Instructions for the task :: A verbatim reproduction of the lines below, from the line containing "Predicted complex (target, then" through the line containing "## The helices around target Leu39 and Thr50", both ends included, is the whole required output.

*** Information given ***

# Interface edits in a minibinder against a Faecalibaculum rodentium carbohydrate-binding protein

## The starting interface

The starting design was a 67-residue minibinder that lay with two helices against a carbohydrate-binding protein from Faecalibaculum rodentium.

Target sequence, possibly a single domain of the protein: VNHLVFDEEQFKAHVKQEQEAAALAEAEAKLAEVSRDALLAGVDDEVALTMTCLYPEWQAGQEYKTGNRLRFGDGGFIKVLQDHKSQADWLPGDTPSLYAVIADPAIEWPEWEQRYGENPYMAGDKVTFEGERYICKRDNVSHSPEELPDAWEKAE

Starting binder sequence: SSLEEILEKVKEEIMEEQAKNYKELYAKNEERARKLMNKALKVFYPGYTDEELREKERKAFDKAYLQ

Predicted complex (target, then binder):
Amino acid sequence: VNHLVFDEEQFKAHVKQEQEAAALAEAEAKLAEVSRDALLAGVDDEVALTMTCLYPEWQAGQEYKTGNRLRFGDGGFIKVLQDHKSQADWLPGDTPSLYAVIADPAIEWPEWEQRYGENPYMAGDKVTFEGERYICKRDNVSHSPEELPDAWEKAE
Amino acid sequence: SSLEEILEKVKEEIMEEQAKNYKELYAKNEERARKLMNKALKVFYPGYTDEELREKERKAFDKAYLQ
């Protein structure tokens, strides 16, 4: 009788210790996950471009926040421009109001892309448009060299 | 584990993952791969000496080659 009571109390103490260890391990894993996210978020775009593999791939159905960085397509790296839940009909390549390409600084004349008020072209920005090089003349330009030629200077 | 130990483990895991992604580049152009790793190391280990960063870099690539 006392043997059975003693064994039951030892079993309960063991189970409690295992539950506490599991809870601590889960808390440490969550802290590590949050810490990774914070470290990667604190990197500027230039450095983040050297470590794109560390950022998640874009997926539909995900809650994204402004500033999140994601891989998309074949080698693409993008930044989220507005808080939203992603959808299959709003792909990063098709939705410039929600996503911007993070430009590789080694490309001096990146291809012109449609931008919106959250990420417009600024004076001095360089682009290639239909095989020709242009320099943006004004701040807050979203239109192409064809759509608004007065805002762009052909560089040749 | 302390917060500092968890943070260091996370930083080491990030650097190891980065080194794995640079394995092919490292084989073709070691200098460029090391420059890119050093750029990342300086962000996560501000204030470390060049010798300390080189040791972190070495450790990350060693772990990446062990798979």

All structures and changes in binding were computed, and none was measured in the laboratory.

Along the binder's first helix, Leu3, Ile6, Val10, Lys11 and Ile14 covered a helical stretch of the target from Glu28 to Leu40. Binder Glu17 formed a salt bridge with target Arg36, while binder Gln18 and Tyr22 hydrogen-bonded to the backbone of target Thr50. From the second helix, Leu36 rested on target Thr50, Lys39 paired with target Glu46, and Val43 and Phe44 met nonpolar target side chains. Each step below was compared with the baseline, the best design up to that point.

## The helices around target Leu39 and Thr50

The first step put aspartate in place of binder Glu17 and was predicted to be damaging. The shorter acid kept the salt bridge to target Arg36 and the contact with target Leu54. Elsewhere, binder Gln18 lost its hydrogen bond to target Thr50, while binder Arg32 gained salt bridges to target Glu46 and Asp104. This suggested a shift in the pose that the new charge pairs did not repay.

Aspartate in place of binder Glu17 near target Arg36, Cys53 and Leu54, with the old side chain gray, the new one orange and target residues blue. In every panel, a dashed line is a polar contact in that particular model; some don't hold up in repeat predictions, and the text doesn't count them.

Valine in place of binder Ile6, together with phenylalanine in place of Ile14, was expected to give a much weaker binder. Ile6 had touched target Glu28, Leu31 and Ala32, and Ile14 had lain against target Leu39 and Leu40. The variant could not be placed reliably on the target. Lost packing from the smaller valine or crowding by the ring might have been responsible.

*** End of Information given ***

Solved problem ::
Predicted complex (target, then binder):
Amino acid sequence: VNHLVFDEEQFKAHVKQEQEAAALAEAEAKLAEVSRDALLAGVDDEVALTMTCLYPEWQAGQEYKTGNRLRFGDGGFIKVLQDHKSQADWLPGDTPSLYAVIADPAIEWPEWEQRYGENPYMAGDKVTFEGERYICKRDNVSHSPEELPDAWEKAE
Amino acid sequence: SSLEEILEKVKEEIMEEQAKNYKELYAKNEERARKLMNKALKVFYPGYTDEELREKERKAFDKAYLQ
């Protein structure tokens, strides 16, 4: 009788210790996950471009926040421009109001892309448009060299 | 584990993952791969000496080659 009571109390103490260890391990894993996210978020775009593999791939159905960085397509790296839940009909390549390409600084004349008020072209920005090089003349330009030629200077 | 130990483990895991992604580049152009790793190391280990960063870099690539 006392043997059975003693064994039951030892079993309960063991189970409690295992539950506490599991809870601590889960808390440490969550802290590590949050810490990774914070470290990667604190990197500027230039450095983040050297470590794109560390950022998640874009997926539909995900809650994204402004500033999140994601891989998309074949080698693409993008930044989220507005808080939203992603959808299959709003792909990063098709939705410039929600996503911007993070430009590789080694490309001096990146291809012109449609931008919106959250990420417009600024004076001095360089682009290639239909095989020709242009320099943006004004701040807050979203239109192409064809759509608004007065805002762009052909560089040749 | 302390917060500092968890943070260091996370930083080491990030650097190891980065080194794995640079394995092919490292084989073709070691200098460029090391420059890119050093750029990342300086962000996560501000204030470390060049010798300390080189040791972190070495450790990350060693772990990446062990798979």

All structures and changes in binding were computed, and none was measured in the laboratory.

Along the binder's first helix, Leu3, Ile6, Val10, Lys11 and Ile14 covered a helical stretch of the target from Glu28 to Leu40. Binder Glu17 formed a salt bridge with target Arg36, while binder Gln18 and Tyr22 hydrogen-bonded to the backbone of target Thr50. From the second helix, Leu36 rested on target Thr50, Lys39 paired with target Glu46, and Val43 and Phe44 met nonpolar target side chains. Each step below was compared with the baseline, the best design up to that point.

## The helices around target Leu39 and Thr50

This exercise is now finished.